Problemy z przygotowaniem Wielkiej Krokwi
Choć Puchar Świata w Zakopanem zaplanowano dopiero na weekend 18-19 stycznia, skocznia jest na co dzień niezbędna dla zawodników, którzy trenują tam między kolejnymi zawodami. Kilka dni temu na kompleksie Średniej Krokwi odbyły się zawody Orlen Cup dla młodzieży, ale do dyspozycji uczestników były jedynie najmniejsze obiekty o punkcie konstrukcyjnym wynoszącym 70 m. Teraz okazało się, że także Wielka Krokiew nie jest przygotowana do użytku, co pokrzyżowało plany kadry narodowej.
“Planowaliśmy trening na Wielkiej Krokwi we wtorek wieczorem i środę rano. Wszystko było umówione, ale wieczorem otrzymaliśmy wiadomość z Centralnego Ośrodka Sportu, że nie uda się jej przygotować. To dla mnie nieporozumienie. Cały sztab jest wściekły na warunki, jakie tu zastaliśmy” – mówił Maciusiak.
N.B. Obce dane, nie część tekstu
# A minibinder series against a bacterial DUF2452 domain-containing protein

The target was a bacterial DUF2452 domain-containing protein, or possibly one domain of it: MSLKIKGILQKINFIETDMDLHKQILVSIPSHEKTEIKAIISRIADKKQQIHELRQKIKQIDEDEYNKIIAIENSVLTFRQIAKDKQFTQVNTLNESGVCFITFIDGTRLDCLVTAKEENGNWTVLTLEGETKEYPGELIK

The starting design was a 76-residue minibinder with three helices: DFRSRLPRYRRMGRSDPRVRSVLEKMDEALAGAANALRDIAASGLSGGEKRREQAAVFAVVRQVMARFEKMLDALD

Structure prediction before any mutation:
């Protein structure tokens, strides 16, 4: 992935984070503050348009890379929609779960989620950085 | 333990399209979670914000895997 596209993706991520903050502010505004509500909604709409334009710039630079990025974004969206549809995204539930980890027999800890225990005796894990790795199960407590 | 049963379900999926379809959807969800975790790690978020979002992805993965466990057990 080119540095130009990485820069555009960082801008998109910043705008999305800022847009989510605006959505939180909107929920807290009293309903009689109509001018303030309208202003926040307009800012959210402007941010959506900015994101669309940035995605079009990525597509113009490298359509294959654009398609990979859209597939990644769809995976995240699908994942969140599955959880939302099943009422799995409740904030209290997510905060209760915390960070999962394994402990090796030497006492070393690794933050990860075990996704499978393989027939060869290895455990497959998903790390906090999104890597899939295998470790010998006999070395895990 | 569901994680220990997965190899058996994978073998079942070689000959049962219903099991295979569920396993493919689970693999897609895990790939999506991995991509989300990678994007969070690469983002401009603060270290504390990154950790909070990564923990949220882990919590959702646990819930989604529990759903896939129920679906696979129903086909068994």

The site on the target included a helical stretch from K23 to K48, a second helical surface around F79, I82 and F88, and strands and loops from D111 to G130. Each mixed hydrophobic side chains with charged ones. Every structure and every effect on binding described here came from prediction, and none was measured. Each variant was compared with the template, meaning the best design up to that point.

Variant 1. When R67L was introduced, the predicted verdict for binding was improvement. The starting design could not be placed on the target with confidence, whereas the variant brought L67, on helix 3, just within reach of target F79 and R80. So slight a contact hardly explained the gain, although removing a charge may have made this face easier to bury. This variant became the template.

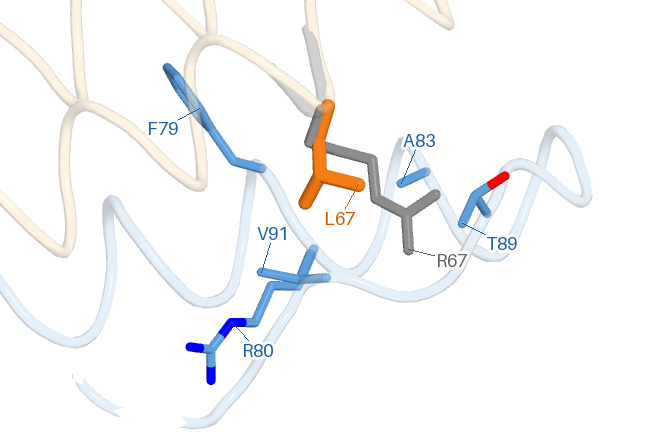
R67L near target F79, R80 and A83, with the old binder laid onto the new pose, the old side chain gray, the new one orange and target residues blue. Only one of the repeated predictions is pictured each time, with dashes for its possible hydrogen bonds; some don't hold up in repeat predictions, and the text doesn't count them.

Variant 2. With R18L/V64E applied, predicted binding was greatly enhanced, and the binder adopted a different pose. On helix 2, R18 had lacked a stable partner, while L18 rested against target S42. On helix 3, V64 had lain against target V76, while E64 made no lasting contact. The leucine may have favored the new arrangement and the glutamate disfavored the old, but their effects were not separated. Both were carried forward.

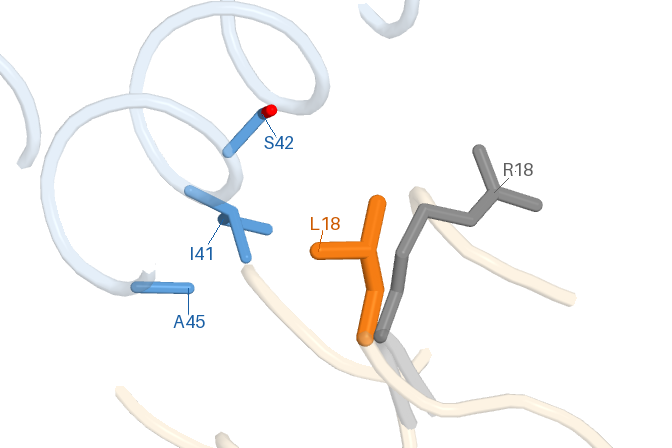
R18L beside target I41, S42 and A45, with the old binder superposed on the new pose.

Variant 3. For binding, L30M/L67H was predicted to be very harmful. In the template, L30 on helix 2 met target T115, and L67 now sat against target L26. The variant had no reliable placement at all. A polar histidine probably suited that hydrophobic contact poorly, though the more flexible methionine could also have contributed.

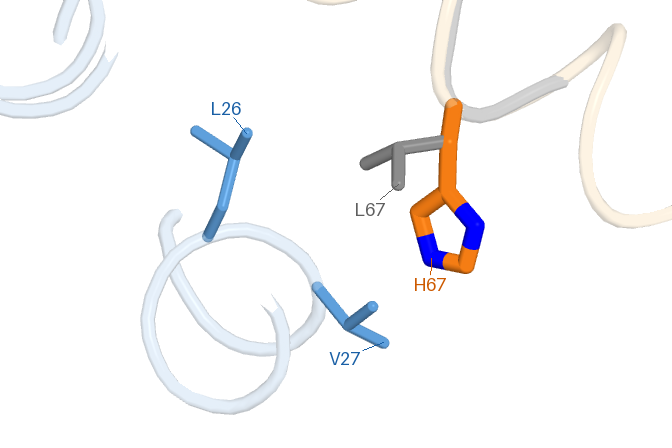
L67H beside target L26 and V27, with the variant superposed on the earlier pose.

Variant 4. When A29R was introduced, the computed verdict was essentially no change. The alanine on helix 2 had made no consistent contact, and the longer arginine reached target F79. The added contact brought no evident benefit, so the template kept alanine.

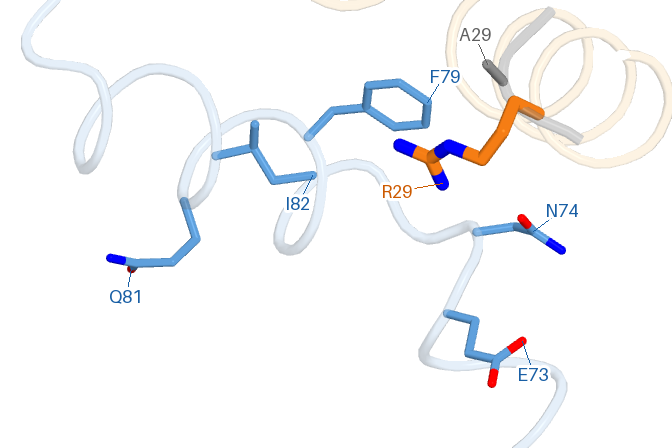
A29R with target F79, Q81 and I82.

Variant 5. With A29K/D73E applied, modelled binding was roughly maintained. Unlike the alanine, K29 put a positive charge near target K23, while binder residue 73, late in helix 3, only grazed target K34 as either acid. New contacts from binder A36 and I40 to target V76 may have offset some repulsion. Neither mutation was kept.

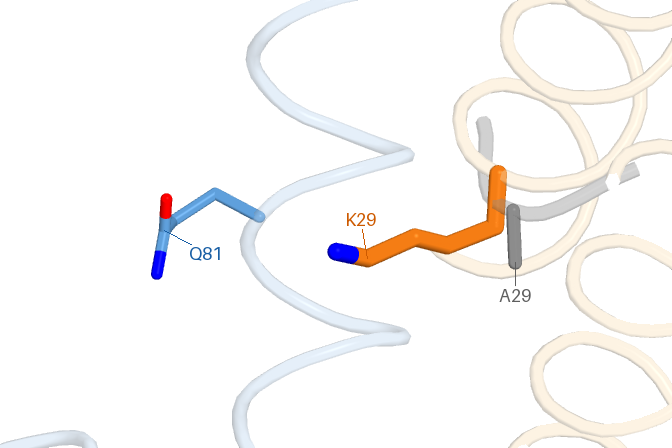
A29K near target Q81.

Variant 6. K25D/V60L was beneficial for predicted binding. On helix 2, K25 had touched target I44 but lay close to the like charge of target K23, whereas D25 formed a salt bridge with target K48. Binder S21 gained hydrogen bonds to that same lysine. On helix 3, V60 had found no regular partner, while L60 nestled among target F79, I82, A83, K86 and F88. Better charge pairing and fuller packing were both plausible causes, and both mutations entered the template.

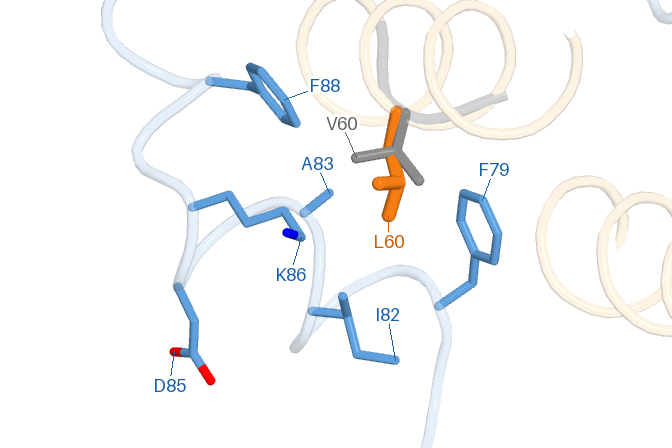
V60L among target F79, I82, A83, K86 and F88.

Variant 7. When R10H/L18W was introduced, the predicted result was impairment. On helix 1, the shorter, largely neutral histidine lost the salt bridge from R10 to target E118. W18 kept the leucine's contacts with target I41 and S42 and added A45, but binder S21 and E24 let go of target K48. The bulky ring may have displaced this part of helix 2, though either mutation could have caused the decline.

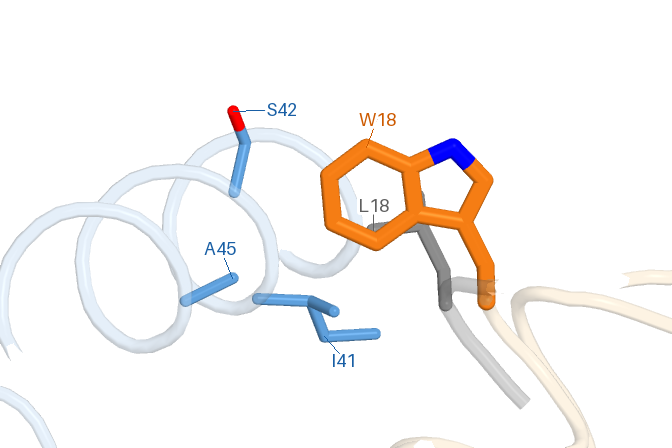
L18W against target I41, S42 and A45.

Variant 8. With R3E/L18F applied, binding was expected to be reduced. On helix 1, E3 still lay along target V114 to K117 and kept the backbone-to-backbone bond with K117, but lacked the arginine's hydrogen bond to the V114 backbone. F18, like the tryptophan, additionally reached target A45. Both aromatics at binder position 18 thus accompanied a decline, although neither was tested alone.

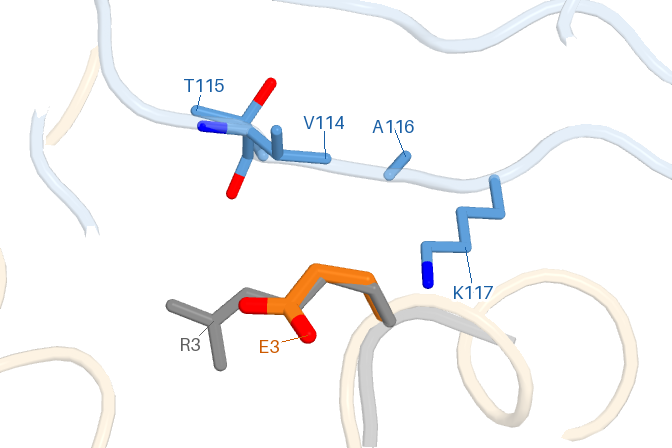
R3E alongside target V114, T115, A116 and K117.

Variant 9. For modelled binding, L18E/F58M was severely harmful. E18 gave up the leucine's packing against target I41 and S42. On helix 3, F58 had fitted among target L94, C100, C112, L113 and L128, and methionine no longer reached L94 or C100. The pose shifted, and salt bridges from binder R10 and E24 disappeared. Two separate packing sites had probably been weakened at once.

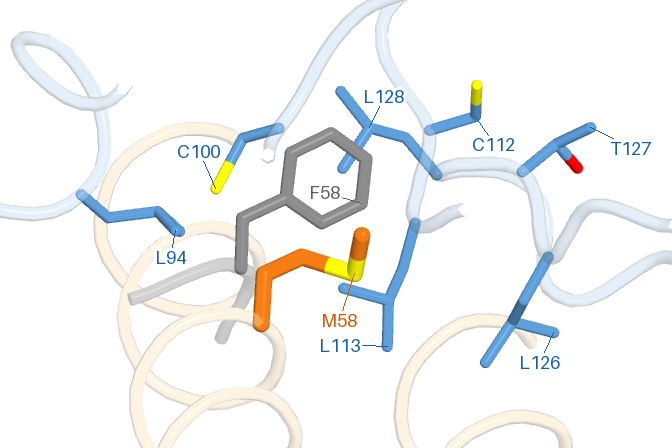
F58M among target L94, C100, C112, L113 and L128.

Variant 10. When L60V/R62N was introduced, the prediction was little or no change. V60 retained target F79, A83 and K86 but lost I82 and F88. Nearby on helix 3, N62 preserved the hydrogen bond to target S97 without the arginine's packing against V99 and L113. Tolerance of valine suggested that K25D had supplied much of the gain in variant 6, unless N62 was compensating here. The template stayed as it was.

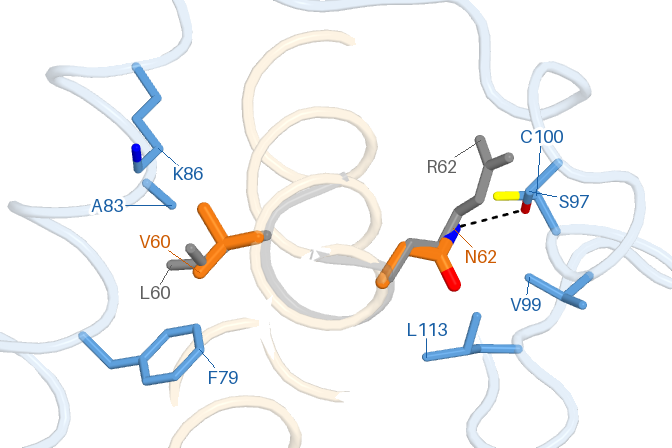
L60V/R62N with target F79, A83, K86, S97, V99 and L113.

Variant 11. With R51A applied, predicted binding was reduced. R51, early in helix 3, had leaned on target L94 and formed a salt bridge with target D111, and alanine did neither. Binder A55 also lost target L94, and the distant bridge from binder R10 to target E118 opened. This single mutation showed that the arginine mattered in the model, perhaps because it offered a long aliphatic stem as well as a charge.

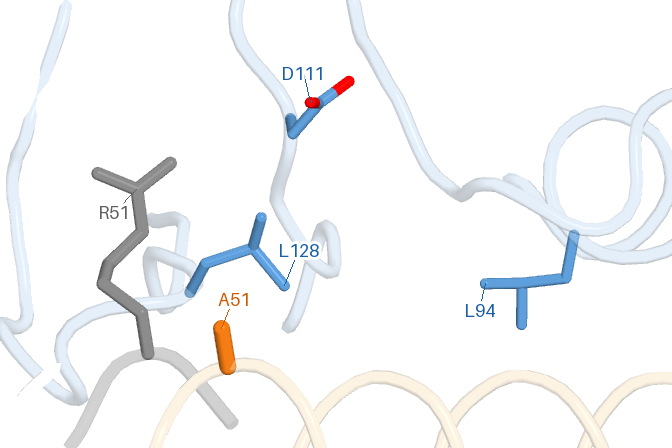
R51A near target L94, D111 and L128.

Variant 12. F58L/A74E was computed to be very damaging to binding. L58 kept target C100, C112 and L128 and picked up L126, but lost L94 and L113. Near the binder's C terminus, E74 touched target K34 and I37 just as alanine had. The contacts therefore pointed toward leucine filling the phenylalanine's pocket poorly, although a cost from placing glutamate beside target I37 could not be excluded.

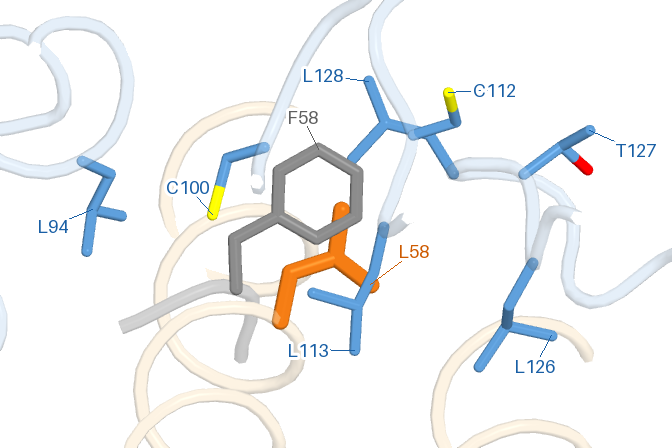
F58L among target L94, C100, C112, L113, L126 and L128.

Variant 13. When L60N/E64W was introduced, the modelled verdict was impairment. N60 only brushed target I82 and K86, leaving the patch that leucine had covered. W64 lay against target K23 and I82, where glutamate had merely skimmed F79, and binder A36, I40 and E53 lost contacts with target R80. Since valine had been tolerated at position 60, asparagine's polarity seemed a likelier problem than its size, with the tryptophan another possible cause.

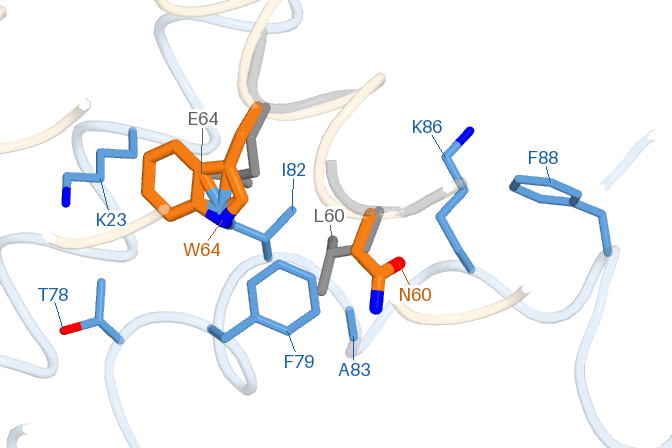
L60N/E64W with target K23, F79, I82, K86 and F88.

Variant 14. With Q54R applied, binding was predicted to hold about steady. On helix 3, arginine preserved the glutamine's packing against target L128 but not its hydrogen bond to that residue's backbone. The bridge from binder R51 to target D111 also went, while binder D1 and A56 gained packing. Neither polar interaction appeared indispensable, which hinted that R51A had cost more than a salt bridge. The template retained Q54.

Brak możliwości treningu w Zakopanem zmusił polskich skoczków do szybkiej zmiany planów. “Musieliśmy przenieść środowy trening do Wisły. Przejechaliśmy tam i spędziliśmy noc, ale takie działanie odbiera sens regeneracji między zawodami Pucharu Świata” – dodał.
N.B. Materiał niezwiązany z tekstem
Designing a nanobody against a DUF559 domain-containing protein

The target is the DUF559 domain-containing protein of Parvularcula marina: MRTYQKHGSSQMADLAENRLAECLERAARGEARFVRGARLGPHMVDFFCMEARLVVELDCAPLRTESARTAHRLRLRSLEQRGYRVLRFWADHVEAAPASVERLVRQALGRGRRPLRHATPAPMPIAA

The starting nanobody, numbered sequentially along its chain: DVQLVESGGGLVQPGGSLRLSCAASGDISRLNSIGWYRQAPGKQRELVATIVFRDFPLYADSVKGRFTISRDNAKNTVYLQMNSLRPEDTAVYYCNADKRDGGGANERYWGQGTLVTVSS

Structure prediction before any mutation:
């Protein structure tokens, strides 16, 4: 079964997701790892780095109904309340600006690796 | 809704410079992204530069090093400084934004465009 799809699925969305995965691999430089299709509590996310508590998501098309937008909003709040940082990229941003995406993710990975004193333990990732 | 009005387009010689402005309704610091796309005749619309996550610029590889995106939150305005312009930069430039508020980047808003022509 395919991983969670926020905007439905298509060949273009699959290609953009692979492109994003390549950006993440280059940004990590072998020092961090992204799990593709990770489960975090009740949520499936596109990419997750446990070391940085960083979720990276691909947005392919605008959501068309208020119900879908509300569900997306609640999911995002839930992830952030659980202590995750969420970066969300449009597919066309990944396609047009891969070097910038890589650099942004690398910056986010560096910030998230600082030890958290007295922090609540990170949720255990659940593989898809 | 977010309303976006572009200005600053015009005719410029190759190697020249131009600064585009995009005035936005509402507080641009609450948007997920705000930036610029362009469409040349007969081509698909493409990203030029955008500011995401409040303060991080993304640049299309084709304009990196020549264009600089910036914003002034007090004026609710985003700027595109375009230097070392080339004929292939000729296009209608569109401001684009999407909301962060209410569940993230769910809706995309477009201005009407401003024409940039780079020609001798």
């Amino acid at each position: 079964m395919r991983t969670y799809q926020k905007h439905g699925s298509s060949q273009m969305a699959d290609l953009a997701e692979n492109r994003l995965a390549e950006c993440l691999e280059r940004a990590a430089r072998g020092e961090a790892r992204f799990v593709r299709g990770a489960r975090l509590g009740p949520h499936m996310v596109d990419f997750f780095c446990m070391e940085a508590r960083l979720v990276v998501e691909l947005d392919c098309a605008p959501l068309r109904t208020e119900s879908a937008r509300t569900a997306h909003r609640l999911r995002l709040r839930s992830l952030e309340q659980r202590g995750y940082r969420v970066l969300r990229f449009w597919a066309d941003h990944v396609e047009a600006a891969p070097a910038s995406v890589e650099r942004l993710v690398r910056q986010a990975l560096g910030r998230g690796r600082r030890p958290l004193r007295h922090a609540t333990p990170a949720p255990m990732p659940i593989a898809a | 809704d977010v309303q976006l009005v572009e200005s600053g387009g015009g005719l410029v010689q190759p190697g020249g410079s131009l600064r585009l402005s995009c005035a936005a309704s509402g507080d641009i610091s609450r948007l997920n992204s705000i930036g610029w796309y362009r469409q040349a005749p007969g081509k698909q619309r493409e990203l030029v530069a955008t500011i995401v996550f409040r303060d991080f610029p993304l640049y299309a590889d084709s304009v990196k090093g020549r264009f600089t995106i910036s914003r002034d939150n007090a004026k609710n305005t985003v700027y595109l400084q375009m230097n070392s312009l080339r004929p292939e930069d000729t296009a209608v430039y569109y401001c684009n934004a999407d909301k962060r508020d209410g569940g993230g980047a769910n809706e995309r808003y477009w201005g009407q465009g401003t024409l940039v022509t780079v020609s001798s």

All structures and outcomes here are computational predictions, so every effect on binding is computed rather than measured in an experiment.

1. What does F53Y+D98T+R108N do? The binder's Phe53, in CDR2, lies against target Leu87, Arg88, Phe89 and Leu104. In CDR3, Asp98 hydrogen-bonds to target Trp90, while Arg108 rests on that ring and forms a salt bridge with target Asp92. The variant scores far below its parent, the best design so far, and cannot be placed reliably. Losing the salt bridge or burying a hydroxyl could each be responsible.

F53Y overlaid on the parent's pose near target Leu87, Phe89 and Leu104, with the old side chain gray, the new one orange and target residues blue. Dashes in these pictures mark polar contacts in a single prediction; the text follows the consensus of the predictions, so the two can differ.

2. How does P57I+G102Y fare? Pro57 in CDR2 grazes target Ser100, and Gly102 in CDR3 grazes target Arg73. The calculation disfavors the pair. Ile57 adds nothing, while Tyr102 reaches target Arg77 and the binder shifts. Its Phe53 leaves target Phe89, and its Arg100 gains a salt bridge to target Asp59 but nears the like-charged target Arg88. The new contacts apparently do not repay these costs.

Polska kadra w trudnej sytuacji
Wcześniej o potrzebie dodatkowych treningów mówił Kamil Stoch, który stara się odzyskać optymalną formę. Z kolei Dawid Kubacki zdecydował się zrezygnować z wyjazdu na zawody do Engelbergu, by móc intensywniej pracować nad poprawą swoich skoków. Brak dostępu do skoczni w Zakopanem to więc poważny problem dla reprezentacji Polski, która liczy na dobre wyniki w trwającym sezonie.
“Nie rozumiem, dlaczego nie udało się przygotować skoczni w Zakopanem. Na kompleksie Średniej Krokwi można skakać maksymalnie na obiekcie HS70. Średnia i Wielka Krokiew są nieprzygotowane, a wszystko wokół funkcjonuje: trasy biegowe są otwarte dla komercyjnych użytkowników i klubów, na stokach zjeżdżają narciarze. Dlaczego więc nie można było przygotować skoczni, kiedy są one tak bardzo potrzebne zawodnikom, zwłaszcza tym z Podhala?” – pyta retorycznie asystent trenera.
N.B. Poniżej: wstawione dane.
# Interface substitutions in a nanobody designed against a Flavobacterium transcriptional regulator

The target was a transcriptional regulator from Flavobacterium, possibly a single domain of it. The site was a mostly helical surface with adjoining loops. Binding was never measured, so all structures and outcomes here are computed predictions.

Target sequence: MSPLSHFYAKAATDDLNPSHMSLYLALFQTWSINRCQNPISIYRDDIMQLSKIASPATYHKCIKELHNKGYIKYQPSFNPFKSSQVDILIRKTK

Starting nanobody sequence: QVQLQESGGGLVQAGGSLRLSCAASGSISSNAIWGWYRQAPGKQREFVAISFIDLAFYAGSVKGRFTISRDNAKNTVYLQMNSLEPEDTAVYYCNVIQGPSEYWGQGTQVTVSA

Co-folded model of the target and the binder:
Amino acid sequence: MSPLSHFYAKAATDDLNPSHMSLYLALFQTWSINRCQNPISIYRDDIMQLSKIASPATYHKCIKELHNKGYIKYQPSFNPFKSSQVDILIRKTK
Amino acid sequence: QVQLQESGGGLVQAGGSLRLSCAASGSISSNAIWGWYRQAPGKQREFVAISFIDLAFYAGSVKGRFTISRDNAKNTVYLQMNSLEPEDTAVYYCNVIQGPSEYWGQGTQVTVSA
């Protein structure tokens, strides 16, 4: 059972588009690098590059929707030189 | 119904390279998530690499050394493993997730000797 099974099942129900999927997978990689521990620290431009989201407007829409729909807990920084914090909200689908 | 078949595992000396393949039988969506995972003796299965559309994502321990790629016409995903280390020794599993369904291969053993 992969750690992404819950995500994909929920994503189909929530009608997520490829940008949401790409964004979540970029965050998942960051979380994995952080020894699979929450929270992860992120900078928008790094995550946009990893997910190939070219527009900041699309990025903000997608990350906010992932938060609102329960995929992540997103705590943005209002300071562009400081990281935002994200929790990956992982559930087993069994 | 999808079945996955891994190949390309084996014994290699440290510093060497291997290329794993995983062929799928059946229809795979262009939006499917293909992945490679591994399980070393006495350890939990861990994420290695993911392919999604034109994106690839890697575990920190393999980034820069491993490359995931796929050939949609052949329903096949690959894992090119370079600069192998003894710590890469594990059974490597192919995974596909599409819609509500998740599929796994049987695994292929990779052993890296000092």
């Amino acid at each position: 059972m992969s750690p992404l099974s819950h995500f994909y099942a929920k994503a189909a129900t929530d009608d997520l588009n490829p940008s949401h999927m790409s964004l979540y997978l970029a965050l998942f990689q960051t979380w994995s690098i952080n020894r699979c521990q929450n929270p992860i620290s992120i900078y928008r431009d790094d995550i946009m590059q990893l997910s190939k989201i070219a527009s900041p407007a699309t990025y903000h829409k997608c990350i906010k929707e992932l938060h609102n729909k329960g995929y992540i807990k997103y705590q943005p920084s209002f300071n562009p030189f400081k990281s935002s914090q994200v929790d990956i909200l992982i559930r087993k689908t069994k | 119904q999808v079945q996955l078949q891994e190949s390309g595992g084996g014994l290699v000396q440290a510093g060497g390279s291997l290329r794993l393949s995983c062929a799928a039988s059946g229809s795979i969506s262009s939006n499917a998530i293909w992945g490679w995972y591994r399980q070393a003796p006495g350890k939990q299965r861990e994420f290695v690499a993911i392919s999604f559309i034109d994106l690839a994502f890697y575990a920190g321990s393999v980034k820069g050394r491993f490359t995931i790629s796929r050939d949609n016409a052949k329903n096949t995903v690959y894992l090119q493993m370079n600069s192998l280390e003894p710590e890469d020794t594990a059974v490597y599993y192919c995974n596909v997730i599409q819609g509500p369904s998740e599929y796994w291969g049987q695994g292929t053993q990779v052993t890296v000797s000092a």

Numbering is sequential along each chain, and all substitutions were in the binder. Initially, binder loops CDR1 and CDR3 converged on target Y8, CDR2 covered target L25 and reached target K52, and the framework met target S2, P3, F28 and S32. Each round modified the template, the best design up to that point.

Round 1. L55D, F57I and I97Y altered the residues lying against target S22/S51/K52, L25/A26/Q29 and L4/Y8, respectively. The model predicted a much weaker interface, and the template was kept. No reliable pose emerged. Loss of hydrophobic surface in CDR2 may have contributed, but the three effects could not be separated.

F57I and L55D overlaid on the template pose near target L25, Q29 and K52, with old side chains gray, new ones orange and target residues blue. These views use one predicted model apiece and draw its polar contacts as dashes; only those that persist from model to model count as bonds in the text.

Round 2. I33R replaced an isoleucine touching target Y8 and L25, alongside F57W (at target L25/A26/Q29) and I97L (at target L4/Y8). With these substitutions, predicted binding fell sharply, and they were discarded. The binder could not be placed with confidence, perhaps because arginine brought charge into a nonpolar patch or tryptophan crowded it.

Odpowiedź Centralnego Ośrodka Sportu
Po publikacji krytycznych komentarzy w mediach głos zabrał Sebastian Danikiewicz, dyrektor Centralnego Ośrodka Sportu w Zakopanem. W rozmowie ze Sport.pl starał się wytłumaczyć sytuację, wskazując na niesprzyjające warunki pogodowe.
“Pragnę zaznaczyć, że od kilku dni mamy do czynienia z dodatnimi temperaturami, intensywnym słońcem i opadami deszczu. Te warunki uniemożliwiły przygotowanie Wielkiej Krokwi oraz skoczni HS-105 na Średniej Krokwi. Obecnie prace nad przygotowaniem obiektów są w toku” – tłumaczył Danikiewicz.
Mimo wyjaśnień dyrektora COS sytuacja budzi frustrację w środowisku skoków narciarskich. Dla polskich zawodników, którzy walczą o jak najlepsze wyniki w sezonie, brak dostępu do głównej skoczni w kraju to poważne utrudnienie. Pytanie, czy w przyszłości uda się uniknąć takich sytuacji, pozostaje otwarte.